- [The task]: Could the records below please be retyped exactly, with their pictures left out?

----- Input for this task

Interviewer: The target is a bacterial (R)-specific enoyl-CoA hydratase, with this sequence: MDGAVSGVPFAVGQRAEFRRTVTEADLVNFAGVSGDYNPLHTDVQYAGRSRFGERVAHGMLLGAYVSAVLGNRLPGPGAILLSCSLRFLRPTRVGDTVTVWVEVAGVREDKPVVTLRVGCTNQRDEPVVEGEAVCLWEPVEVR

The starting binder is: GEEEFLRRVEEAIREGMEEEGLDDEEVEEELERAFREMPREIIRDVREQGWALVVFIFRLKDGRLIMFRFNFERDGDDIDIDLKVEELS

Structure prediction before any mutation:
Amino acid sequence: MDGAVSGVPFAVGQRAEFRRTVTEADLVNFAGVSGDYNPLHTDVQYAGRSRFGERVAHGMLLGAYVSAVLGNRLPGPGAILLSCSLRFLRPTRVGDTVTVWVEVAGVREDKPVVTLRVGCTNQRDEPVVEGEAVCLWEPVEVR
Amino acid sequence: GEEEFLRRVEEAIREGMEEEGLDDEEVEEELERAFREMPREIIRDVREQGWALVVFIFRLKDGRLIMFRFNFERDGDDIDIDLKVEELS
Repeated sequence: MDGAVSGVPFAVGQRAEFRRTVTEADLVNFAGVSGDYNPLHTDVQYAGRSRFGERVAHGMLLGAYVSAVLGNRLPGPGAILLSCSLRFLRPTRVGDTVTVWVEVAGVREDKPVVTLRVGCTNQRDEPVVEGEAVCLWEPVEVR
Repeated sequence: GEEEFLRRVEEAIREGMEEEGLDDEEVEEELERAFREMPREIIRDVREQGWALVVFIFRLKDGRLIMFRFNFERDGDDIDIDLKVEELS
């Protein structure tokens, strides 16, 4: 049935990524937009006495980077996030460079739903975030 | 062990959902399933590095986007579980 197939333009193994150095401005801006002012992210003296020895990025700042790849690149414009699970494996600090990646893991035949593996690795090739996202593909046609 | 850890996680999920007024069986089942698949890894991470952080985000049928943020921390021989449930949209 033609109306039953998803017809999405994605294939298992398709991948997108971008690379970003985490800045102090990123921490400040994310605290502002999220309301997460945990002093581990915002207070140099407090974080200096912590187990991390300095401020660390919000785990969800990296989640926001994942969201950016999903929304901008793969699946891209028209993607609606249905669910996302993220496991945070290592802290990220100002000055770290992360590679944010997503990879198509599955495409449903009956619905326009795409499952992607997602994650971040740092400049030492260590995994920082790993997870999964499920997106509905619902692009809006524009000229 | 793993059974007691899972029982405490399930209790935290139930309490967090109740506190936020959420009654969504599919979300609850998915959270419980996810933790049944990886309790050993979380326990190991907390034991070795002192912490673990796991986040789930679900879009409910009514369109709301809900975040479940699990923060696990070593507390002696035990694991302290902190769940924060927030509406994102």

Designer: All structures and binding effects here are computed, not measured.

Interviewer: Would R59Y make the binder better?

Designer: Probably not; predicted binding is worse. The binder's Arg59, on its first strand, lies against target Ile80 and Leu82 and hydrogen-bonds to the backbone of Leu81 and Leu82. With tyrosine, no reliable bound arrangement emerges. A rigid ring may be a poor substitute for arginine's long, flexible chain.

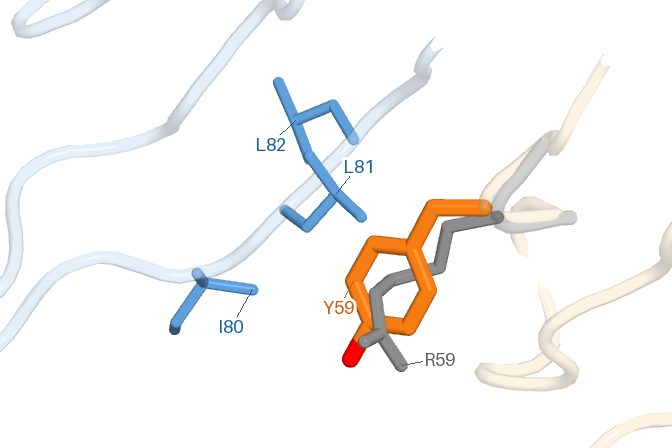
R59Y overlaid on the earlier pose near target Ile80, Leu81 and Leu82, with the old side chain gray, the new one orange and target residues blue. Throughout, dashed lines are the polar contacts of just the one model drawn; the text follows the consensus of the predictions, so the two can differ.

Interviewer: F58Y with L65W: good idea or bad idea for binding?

----------

- [Answer to this problem]:
Interviewer: The target is a bacterial (R)-specific enoyl-CoA hydratase, with this sequence: MDGAVSGVPFAVGQRAEFRRTVTEADLVNFAGVSGDYNPLHTDVQYAGRSRFGERVAHGMLLGAYVSAVLGNRLPGPGAILLSCSLRFLRPTRVGDTVTVWVEVAGVREDKPVVTLRVGCTNQRDEPVVEGEAVCLWEPVEVR

The starting binder is: GEEEFLRRVEEAIREGMEEEGLDDEEVEEELERAFREMPREIIRDVREQGWALVVFIFRLKDGRLIMFRFNFERDGDDIDIDLKVEELS

Structure prediction before any mutation:
Amino acid sequence: MDGAVSGVPFAVGQRAEFRRTVTEADLVNFAGVSGDYNPLHTDVQYAGRSRFGERVAHGMLLGAYVSAVLGNRLPGPGAILLSCSLRFLRPTRVGDTVTVWVEVAGVREDKPVVTLRVGCTNQRDEPVVEGEAVCLWEPVEVR
Amino acid sequence: GEEEFLRRVEEAIREGMEEEGLDDEEVEEELERAFREMPREIIRDVREQGWALVVFIFRLKDGRLIMFRFNFERDGDDIDIDLKVEELS
Repeated sequence: MDGAVSGVPFAVGQRAEFRRTVTEADLVNFAGVSGDYNPLHTDVQYAGRSRFGERVAHGMLLGAYVSAVLGNRLPGPGAILLSCSLRFLRPTRVGDTVTVWVEVAGVREDKPVVTLRVGCTNQRDEPVVEGEAVCLWEPVEVR
Repeated sequence: GEEEFLRRVEEAIREGMEEEGLDDEEVEEELERAFREMPREIIRDVREQGWALVVFIFRLKDGRLIMFRFNFERDGDDIDIDLKVEELS
């Protein structure tokens, strides 16, 4: 049935990524937009006495980077996030460079739903975030 | 062990959902399933590095986007579980 197939333009193994150095401005801006002012992210003296020895990025700042790849690149414009699970494996600090990646893991035949593996690795090739996202593909046609 | 850890996680999920007024069986089942698949890894991470952080985000049928943020921390021989449930949209 033609109306039953998803017809999405994605294939298992398709991948997108971008690379970003985490800045102090990123921490400040994310605290502002999220309301997460945990002093581990915002207070140099407090974080200096912590187990991390300095401020660390919000785990969800990296989640926001994942969201950016999903929304901008793969699946891209028209993607609606249905669910996302993220496991945070290592802290990220100002000055770290992360590679944010997503990879198509599955495409449903009956619905326009795409499952992607997602994650971040740092400049030492260590995994920082790993997870999964499920997106509905619902692009809006524009000229 | 793993059974007691899972029982405490399930209790935290139930309490967090109740506190936020959420009654969504599919979300609850998915959270419980996810933790049944990886309790050993979380326990190991907390034991070795002192912490673990796991986040789930679900879009409910009514369109709301809900975040479940699990923060696990070593507390002696035990694991302290902190769940924060927030509406994102």

Designer: All structures and binding effects here are computed, not measured.

Interviewer: Would R59Y make the binder better?

Designer: Probably not; predicted binding is worse. The binder's Arg59, on its first strand, lies against target Ile80 and Leu82 and hydrogen-bonds to the backbone of Leu81 and Leu82. With tyrosine, no reliable bound arrangement emerges. A rigid ring may be a poor substitute for arginine's long, flexible chain.

R59Y overlaid on the earlier pose near target Ile80, Leu81 and Leu82, with the old side chain gray, the new one orange and target residues blue. Throughout, dashed lines are the polar contacts of just the one model drawn; the text follows the consensus of the predictions, so the two can differ.

Interviewer: F58Y with L65W: good idea or bad idea for binding?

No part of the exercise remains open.